▶ _YOUR GOAL_:
Find and copy the lines in the records beneath this task that contain the word "first".
----- GIVEN INFORMATION -----
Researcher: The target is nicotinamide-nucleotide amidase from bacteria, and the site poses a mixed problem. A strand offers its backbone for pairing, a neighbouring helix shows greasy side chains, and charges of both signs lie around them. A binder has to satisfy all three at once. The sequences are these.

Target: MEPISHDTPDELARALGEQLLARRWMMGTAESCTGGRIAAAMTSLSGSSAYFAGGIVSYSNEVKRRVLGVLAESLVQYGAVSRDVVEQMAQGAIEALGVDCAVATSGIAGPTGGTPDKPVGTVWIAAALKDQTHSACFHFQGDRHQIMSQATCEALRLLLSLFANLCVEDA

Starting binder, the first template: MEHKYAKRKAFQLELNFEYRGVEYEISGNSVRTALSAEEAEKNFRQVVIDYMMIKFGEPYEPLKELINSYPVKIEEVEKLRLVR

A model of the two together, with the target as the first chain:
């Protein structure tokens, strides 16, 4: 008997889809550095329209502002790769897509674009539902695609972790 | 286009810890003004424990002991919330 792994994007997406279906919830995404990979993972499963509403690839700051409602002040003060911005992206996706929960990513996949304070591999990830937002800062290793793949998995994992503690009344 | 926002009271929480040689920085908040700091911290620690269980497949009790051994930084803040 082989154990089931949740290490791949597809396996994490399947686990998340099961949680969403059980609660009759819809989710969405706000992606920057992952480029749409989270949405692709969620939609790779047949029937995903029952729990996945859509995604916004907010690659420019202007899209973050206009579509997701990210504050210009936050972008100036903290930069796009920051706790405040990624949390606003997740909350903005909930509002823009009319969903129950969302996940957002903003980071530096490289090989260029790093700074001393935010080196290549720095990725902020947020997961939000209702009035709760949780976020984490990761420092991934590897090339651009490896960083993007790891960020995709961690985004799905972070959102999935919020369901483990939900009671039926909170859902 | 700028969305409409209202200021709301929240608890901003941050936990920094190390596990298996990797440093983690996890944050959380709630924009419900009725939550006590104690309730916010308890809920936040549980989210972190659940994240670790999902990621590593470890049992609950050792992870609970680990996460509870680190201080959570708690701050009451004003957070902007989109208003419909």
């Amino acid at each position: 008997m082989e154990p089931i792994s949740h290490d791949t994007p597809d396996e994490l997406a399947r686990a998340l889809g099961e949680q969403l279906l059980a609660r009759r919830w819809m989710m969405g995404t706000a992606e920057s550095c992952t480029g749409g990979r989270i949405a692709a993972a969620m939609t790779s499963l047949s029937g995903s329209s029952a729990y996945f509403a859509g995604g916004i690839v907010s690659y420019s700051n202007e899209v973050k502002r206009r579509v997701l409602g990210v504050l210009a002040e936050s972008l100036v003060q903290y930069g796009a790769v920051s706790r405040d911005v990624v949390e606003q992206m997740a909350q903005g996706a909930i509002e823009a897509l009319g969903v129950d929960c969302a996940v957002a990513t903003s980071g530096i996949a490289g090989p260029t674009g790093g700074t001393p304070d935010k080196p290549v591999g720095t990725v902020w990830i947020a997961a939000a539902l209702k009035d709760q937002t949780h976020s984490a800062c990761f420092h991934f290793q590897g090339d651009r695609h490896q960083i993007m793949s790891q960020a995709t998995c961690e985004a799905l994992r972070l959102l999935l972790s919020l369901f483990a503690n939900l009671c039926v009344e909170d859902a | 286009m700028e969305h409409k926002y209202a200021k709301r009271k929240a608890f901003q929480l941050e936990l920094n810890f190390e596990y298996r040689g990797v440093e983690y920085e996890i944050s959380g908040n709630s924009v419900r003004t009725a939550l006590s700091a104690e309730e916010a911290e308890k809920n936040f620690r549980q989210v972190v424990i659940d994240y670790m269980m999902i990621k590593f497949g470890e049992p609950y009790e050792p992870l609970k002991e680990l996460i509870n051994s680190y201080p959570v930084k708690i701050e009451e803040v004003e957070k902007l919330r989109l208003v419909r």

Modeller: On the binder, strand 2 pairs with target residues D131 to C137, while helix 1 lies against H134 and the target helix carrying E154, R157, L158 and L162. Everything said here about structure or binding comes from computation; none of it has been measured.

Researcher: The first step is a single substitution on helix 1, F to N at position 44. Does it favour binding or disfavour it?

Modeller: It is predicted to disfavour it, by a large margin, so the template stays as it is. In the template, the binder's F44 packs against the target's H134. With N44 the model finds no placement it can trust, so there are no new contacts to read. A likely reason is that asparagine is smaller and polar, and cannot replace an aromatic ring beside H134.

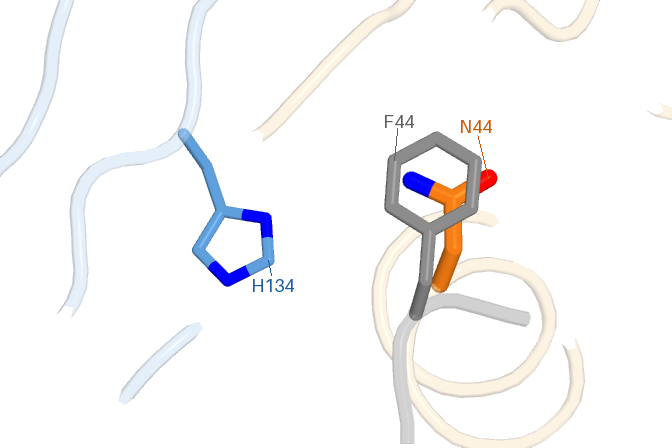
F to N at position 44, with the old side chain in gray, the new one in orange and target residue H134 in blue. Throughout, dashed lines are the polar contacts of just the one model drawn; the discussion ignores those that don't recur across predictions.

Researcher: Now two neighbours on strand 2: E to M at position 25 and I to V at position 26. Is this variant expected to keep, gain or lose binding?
-----
▶ _EXERCISE SOLUTION_:
Starting binder, the first template: MEHKYAKRKAFQLELNFEYRGVEYEISGNSVRTALSAEEAEKNFRQVVIDYMMIKFGEPYEPLKELINSYPVKIEEVEKLRLVR
A model of the two together, with the target as the first chain:
Researcher: The first step is a single substitution on helix 1, F to N at position 44. Does it favour binding or disfavour it?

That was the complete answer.